9 Duties of Care, Skill & Diligence Flashcards
Who owes a duty of care to the corporation?
Generally, directors and officers.
What is the general scope of the duty of care owed to the corporation/others involved?
To act honestly and in good faith in the best interests of the corporation; And to exercise the care, diligence and skill that a reasonably prudent person would exercise in comparable circumstances.
What is the source of the duty of care owed by officers and directors?
CBCA s. 122; Common law.
What is the ratio from Re Brazilian Rubber Plantations and Estates Ltd.?
Concerns the lowest level of duty of care, skill and diligence.
Mere errors of judgement are not sufficient to create liability on the directors for breach of duty of care.
Subjective test: Directors need only take reasonable care in doing whatever they do and if a director doesn’t do anything, arguably he or she does not need to take care. Here, the directors were mostly ignorant, but relied on good faith on company officials in reaching the conclusion that the contract would be beneficial for the company.
What is the ratio from Soper v. Canada?
Subjective-objective test: A director need not exhibit a greater degree of skill than may reasonably be expected from a person of their knowledge and experience. See CBCA s. 122(1)(b).
The standard is the “reasonable person” - NOT the “reasonable director”.
What is the ratio from Peoples Department Stores Inc. (Trustee of) v. Wise?
The principle change here is that whereas at present the law seems to be that a director is only required to demonstrate the degree of care, skill, and diligence that could reasonably be expected from him, having regard to his knowledge and experience, under s.9.19(1)(b) he is required to conform to the standard of the reasonably prudent man.
What is the ratio from BCE Inc. v. 1976 Debentureholders?
In short, if you have to pick a side, the court isn’t the best place to pick winners and losers.
The court can pick if there is an all-winner choice, but otherwise they will leave it to the directors to choose, because they are in the better position to do so.
What is the ratio from Kamin v. American Express Company?
Mere errors of judgement in the absence of fraud or self-dealing - are not sufficient as grounds for equity interference, because the powers of those entrusted with corporate management are largely discretionary.
Matters of business judgement - just because you wish they had made a different arguably better choice does not mean that there was a breach of duty assuming that good faith is not in issue.
What is the ratio from Smith v. Van Gorkom?

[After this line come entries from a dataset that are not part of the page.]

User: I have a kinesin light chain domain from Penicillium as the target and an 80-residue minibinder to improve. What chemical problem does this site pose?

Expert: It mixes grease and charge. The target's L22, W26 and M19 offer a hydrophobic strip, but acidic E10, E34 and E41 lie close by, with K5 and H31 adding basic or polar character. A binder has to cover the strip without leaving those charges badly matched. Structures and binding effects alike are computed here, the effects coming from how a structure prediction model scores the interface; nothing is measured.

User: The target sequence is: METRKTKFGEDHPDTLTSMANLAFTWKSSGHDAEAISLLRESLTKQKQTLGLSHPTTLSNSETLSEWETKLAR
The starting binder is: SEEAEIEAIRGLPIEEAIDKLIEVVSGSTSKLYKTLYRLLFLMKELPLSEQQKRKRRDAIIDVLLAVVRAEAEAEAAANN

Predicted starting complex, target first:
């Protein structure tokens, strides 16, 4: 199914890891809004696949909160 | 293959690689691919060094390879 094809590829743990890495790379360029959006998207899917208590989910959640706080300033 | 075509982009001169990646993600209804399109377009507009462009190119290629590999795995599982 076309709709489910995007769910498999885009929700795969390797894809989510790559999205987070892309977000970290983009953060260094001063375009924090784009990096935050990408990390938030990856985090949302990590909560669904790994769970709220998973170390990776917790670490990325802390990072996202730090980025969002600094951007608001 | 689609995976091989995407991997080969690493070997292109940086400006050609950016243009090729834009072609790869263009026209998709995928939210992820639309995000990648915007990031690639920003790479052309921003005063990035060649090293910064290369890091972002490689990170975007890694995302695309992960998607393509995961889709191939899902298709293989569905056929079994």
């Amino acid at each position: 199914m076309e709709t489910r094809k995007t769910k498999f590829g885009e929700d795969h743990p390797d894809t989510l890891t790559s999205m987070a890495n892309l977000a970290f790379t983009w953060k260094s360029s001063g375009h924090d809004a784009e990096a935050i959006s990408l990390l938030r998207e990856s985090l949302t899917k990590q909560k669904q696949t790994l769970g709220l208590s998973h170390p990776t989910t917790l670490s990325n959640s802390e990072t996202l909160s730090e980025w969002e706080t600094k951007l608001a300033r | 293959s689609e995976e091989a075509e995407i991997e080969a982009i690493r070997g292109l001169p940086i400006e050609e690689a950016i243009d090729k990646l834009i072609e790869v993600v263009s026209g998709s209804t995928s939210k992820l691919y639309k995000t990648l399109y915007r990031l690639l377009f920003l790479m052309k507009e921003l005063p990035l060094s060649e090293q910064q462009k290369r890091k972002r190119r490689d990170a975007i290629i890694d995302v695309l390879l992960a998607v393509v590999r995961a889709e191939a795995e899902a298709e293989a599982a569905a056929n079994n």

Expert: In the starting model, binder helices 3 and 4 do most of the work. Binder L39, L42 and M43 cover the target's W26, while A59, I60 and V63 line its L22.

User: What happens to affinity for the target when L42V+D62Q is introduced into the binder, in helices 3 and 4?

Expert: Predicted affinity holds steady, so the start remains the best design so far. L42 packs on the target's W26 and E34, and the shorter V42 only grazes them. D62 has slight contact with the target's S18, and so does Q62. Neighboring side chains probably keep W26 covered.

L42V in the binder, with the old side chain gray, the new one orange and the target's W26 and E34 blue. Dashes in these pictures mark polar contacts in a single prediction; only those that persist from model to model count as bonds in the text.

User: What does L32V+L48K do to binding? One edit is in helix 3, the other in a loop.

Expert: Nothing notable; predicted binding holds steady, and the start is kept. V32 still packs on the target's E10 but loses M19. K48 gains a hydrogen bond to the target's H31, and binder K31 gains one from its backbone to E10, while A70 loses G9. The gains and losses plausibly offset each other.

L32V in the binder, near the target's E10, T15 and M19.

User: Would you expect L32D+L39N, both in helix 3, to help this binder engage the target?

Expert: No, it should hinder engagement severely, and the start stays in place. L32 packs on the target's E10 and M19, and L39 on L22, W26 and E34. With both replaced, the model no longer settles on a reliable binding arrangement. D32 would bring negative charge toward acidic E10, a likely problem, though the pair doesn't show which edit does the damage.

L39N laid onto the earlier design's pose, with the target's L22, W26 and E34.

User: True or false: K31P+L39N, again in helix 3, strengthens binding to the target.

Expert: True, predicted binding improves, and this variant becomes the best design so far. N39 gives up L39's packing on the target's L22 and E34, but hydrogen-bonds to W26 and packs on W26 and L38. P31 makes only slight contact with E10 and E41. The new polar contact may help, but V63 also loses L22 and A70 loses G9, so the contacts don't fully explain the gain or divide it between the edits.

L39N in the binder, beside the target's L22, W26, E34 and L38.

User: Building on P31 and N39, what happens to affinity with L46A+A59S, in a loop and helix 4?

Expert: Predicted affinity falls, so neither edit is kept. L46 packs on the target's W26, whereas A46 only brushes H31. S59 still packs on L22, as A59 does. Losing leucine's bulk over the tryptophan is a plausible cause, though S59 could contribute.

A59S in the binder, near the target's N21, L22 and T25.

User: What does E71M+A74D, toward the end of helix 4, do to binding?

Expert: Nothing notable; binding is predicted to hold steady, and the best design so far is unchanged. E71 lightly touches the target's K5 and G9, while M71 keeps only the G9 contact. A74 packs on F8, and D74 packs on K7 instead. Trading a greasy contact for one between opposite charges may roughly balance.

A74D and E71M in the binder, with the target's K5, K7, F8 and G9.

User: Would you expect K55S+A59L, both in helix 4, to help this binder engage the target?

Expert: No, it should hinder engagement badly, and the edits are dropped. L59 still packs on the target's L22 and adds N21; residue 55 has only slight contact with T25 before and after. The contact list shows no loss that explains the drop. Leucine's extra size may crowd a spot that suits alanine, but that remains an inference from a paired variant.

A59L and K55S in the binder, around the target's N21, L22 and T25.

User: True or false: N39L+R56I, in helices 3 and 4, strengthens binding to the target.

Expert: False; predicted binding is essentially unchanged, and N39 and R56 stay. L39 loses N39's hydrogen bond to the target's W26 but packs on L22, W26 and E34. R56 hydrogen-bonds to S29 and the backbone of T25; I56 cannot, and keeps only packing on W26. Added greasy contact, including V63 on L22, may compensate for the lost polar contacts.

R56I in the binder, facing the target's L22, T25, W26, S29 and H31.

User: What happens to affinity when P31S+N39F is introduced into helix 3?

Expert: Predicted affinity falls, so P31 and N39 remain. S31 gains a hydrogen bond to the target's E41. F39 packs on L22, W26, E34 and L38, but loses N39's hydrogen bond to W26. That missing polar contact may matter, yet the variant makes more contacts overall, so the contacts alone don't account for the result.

The rule itself “is a presumption that in making a business decision, the directors of a corporation acted on an informed basis, in good faith and in the honest belief that the action taken was in the best interests of the company.
Party attacking a board decision must rebut this presumption. Whether this is true turns on whether directors have informed themselves prior to decision of all material information reasonably available to them.
What is the ratio from UPM-Kymmene Corp. v. UPM-Kymmene Miramichi Inc.?
Asks - were the other members of the board duly careful?
Board is supposed to maximize shareholder welfare. Proper role of experts is to advise, not remove directors’ duty to be careful.
The business judgement rule cannot apply where the Board of Directors acts on the advice of a director’s committee that makes an uninformed recommendation: 1) In order to act in the best interests of the shareholders of Repap, each director was required to understand the terms and meaning of the agreement; 2) The directors did not fulfill their duties to Repap. Their decision was not an informed or reasoned one. The business judgement rule cannot be applied in these circumstances to protect their decision from judicial intervention.
What is the ratio from CW Shareholders Inc. v. WIC?
Directors’ actions are not to be judged against perfect hindsight. Should be measured against facts as they existed at time decision was made. Courts should be reluctant to substitute own opinion for directors where decision was based on advice of financial and legal advisors.
Where business decisions have been made honestly, prudently, in good faith and on reasonable and rational grounds, the court will be reluctant to interfere and to usurp the board of directors’ function in managing the corporation.
ASK: Was the result reasonable? Was the process reasonable? If yes to both, won’t subject them to microscopic examination.